Many Japanese citizens are rightly concerned about radiation and its effects. Nearly 5,000 nuclear workers that traveled to Fukushima after the quake now have internal radiation exposure, prompting consideration of testing residents in the Fukushima Prefecture. Two of the emergency workers may have have received radiation doses double the current legal limit of 250 millisieverts. It’s important to note that the original limit of 100 millisieverts was increased for workers at the plant after the disaster began. A group of elderly citizens called the Skilled Veterans Corps believe that they should be the ones to clean up Fukushima, since their advanced age makes them less likely to suffer from cancer after they are exposed to radiation.
Given that one-third of Americans live within 50 miles of a nuclear reactor, the National Academy of Sciences will finally conduct a long overdue study on cancer rates in relation to nuclear facilities in the United States.
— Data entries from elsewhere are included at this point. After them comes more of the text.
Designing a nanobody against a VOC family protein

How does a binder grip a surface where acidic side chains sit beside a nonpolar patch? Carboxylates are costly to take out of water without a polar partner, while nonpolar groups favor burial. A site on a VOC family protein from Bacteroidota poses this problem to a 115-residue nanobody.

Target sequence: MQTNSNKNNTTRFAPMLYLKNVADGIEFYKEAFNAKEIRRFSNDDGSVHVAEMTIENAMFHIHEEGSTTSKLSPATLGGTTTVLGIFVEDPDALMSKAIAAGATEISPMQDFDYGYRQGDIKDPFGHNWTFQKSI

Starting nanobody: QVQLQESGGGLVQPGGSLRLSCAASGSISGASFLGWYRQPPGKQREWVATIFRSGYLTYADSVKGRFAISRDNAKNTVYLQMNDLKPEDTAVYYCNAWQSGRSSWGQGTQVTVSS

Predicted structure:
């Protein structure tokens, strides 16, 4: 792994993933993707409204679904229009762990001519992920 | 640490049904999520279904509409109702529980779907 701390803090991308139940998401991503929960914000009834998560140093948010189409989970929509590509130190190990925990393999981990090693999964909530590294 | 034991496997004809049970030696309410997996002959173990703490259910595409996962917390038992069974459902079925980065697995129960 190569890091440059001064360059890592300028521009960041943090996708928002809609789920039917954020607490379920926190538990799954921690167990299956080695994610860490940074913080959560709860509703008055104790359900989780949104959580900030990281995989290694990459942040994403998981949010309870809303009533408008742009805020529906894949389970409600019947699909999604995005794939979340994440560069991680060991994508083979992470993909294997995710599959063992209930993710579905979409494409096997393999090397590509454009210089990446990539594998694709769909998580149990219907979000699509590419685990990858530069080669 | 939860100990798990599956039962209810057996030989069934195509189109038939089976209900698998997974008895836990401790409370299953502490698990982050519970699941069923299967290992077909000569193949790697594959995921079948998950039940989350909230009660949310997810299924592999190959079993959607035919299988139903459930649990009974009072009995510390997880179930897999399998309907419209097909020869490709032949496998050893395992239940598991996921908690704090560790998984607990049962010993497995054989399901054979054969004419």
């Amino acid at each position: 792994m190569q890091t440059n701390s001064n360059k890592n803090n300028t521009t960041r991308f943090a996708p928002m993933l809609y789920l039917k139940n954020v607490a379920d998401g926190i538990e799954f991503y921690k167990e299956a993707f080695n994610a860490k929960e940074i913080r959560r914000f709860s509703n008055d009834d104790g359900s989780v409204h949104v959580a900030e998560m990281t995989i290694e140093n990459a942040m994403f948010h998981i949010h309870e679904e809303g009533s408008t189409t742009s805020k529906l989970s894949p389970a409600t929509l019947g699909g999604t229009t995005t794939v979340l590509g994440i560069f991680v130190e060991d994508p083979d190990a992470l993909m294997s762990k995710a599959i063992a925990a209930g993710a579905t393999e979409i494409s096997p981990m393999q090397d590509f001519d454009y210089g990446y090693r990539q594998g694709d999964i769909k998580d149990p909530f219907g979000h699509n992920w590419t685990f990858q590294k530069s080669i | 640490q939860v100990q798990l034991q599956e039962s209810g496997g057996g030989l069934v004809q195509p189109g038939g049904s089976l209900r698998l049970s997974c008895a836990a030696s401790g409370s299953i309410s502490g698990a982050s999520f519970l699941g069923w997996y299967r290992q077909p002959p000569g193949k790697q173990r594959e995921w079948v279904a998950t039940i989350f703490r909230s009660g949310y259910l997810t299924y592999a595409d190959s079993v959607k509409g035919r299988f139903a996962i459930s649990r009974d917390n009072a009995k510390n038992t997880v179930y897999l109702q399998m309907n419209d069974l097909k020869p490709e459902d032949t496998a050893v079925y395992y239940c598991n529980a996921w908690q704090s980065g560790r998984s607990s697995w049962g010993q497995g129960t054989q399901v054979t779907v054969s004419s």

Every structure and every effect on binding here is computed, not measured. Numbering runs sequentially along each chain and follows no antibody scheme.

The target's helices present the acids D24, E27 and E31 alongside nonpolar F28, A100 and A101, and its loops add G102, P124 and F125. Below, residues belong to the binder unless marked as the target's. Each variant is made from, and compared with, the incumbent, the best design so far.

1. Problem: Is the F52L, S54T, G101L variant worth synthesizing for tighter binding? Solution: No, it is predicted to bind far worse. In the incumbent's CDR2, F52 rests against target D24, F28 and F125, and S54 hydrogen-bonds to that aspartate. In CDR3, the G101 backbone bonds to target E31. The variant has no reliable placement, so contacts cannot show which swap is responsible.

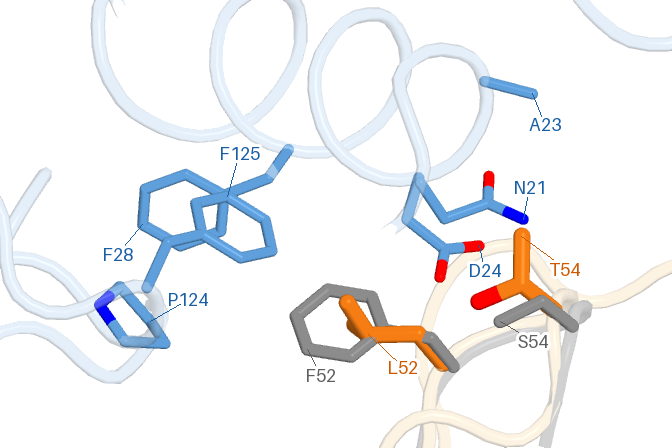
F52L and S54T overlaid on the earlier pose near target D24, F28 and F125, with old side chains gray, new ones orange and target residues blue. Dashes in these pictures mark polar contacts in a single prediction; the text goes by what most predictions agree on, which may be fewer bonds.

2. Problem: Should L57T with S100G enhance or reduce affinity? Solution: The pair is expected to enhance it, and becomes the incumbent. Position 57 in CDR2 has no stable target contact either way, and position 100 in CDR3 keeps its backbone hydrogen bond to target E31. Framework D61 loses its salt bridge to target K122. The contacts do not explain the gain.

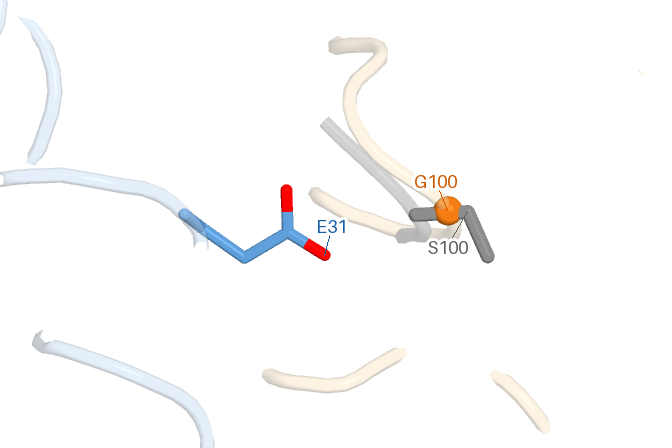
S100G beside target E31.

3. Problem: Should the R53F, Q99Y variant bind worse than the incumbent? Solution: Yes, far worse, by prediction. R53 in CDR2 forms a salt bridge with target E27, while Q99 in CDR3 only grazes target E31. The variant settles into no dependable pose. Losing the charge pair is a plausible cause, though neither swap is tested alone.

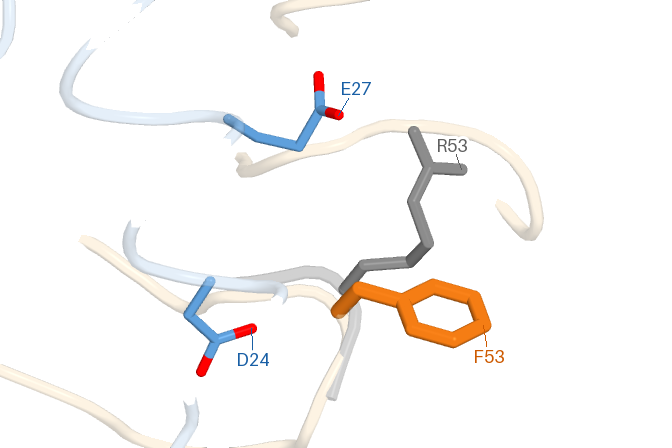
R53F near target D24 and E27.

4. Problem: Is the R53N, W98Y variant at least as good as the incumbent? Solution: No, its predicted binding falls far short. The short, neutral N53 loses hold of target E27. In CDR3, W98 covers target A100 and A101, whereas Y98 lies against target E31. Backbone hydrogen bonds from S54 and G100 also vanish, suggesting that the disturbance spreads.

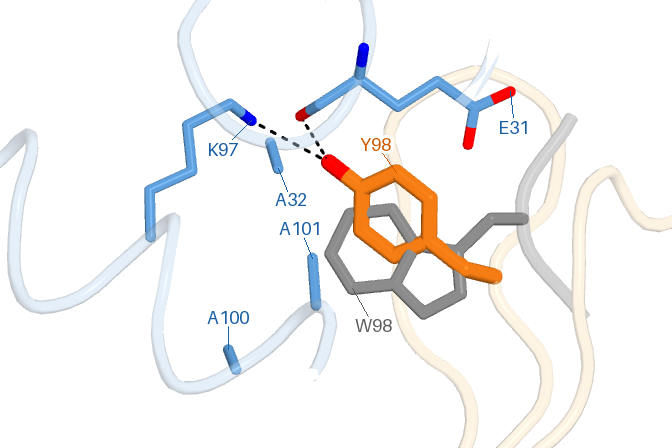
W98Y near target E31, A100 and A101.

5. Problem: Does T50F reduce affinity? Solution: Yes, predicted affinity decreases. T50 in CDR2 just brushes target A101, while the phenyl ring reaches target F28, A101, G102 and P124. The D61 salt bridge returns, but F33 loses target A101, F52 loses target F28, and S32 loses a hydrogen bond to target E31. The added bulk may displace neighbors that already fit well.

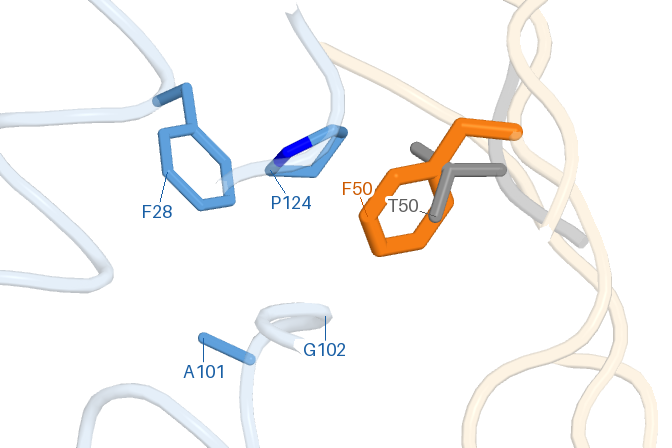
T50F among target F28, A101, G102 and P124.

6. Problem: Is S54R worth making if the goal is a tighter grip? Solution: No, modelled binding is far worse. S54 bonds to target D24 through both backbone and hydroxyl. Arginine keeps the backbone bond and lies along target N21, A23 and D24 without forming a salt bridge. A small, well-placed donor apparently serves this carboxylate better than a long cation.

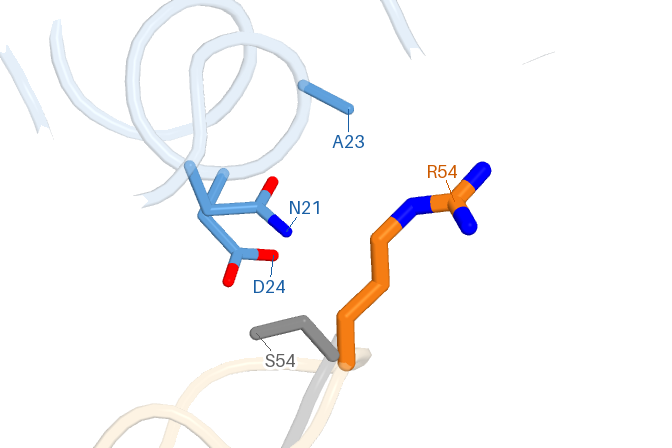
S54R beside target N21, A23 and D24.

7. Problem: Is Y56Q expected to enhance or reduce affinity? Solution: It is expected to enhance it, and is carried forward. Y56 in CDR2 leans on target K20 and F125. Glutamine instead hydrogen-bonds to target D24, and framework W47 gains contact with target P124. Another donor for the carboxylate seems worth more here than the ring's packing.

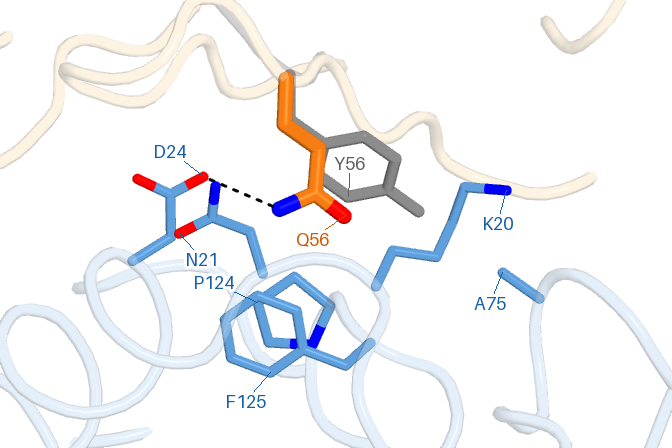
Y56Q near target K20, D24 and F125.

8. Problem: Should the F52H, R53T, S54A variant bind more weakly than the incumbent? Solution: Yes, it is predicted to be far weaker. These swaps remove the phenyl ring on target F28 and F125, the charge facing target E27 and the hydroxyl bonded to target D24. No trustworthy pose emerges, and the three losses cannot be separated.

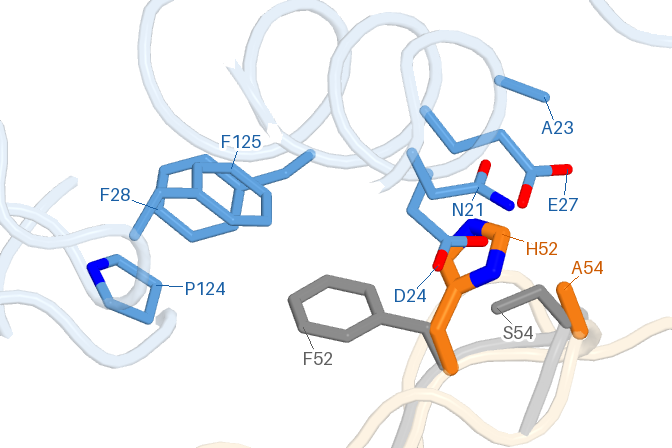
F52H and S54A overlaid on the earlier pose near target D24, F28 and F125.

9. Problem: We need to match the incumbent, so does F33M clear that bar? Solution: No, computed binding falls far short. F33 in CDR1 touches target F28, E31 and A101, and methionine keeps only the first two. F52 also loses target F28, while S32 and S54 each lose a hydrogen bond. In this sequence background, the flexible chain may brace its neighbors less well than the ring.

For more resources and information on the Fukushima nuclear disaster, U.S. nuclear policy or the health impacts of radiation, please visit our Learn About page.
An interesting World Blog by NBC News authored by Robert Bazell describes Japan’s radiation as “a monster you can’t see.” Perhaps this lack of visual impact, lack of a “wow” factor, or absence of billowing clouds of darkened pollution or rivers of fluorescent green liquid spewing forth has caused the nuclear power industry to operate “under the radar” for decades, so to speak. (Images from the aftermath of Chernobyl are conveniently deemed not acceptable to share publicly.) It seems that more than ever, public attention and awareness should focus on the real threat that this power generation source can cause — Germans have made this their focus, and now the Swiss and others are following suit. Where will the United States and our individual states, utilities, local governments and individual citizens fall? An inadvertent and tragic disaster such as Fukushima Dai-ichi should not have to catalyze such evaluation, but it has, and now is the time to decide what will happen next. Which path will we follow?